KHOUNG-TSEU dit: Khieou! l'homme supérieur hait ces détours d'un homme qui se défend de toute ambition cupide, lorsque ses actions le démentent.
J'ai toujours entendu dire que ceux qui possèdent un royaume, ou qui sont chefs de grandes familles, ne se plaignent pas de ce que ceux qu'ils gouvernent ou administrent sont peu nombreux, mais qu'ils se plaignent de ne pas avoir l'étendue de territoire qu'ils prétendent leur être due; qu'ils ne se plaignent pas de la pauvreté où peuvent se trouver les populations, mais qu'ils se plaignent de la discorde qui règne entre elles et eux. Car, si chacun obtient la part qui lui est due, il n'y a point de pauvres; si la concorde règne, il n'y a pas pénurie d'habitants; s'il y a paix et tranquillité, il n'y a pas cause de ruine ou de révolution.
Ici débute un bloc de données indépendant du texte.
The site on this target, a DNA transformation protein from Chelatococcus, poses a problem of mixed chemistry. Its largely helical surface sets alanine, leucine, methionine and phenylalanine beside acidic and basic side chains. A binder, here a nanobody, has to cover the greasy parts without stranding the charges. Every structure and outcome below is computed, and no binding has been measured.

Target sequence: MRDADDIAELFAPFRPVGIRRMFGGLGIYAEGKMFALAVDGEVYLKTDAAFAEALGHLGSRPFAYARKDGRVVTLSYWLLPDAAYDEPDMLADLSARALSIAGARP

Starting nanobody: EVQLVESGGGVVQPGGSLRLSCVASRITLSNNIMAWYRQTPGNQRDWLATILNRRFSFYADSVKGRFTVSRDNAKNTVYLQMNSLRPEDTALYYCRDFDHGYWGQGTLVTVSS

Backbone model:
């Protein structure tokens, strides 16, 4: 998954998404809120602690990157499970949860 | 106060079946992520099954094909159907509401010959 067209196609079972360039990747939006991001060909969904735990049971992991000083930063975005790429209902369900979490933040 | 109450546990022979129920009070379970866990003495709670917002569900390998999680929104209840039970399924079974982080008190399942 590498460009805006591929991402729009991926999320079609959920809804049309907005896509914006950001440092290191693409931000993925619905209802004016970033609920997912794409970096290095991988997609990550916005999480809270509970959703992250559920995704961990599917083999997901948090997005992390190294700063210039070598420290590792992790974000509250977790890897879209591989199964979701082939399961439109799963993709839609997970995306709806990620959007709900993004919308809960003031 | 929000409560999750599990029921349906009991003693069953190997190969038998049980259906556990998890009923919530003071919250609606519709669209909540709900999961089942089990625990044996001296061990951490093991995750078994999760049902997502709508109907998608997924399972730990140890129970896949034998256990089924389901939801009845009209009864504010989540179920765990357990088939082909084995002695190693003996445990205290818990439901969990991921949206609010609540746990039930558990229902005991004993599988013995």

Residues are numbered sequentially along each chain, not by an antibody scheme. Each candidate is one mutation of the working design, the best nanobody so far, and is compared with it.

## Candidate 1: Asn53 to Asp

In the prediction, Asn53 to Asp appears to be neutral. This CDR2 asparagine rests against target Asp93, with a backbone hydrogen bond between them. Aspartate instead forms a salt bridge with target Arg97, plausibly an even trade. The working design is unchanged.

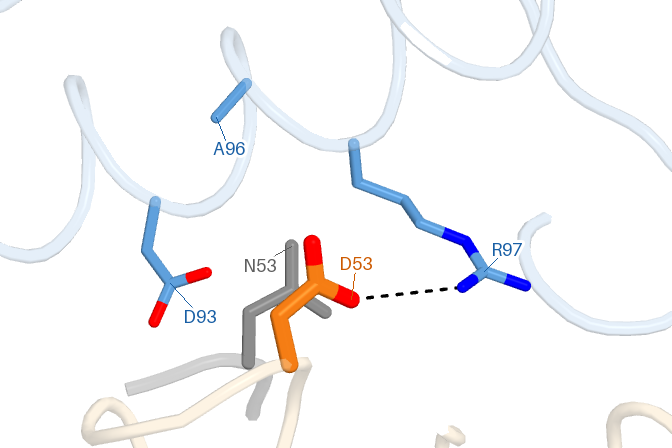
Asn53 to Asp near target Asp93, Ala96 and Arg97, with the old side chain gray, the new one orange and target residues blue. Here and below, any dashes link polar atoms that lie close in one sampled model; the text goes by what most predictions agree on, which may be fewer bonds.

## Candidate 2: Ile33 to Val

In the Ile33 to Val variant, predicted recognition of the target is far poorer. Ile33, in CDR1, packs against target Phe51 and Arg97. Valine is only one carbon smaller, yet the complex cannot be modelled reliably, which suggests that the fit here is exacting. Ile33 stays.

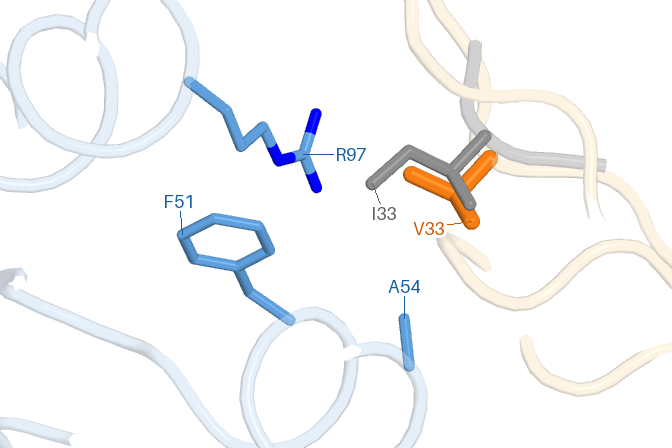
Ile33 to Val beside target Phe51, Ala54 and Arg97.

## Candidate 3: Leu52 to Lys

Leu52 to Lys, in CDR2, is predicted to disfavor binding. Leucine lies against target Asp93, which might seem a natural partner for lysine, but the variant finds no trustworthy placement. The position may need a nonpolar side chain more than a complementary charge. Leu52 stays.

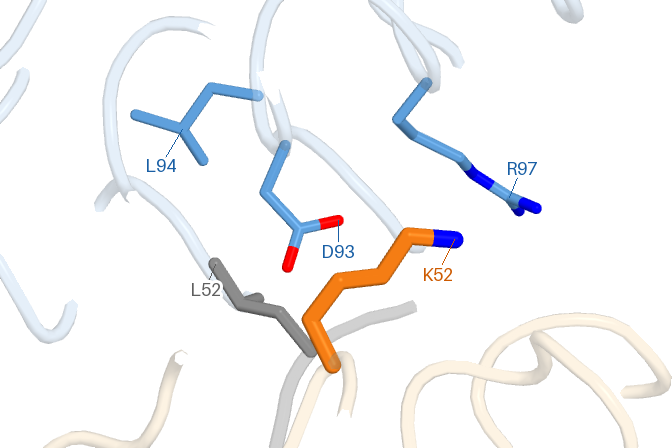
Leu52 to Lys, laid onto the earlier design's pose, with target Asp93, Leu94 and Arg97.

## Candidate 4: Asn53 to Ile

Les choses doivent se passer ainsi. C'est pourquoi, si les populations éloignées ne sont pas soumises, alors cultivez la science et la vertu, afin de les ramener à vous par vos mérites. Une fois qu'elles sont revenues à l'obéissance, alors faites-les jouir de la paix et de la tranquillité.
Maintenant, Yeou et Khieou, en aidant votre maître, vous ne ramènerez pas à l'obéissance les populations éloignées, et celles-ci ne pourront venir se soumettre d'elles-mêmes. L'État est divisé, troublé, déchiré par les dissensions intestines, et vous n'êtes pas capables de le protéger.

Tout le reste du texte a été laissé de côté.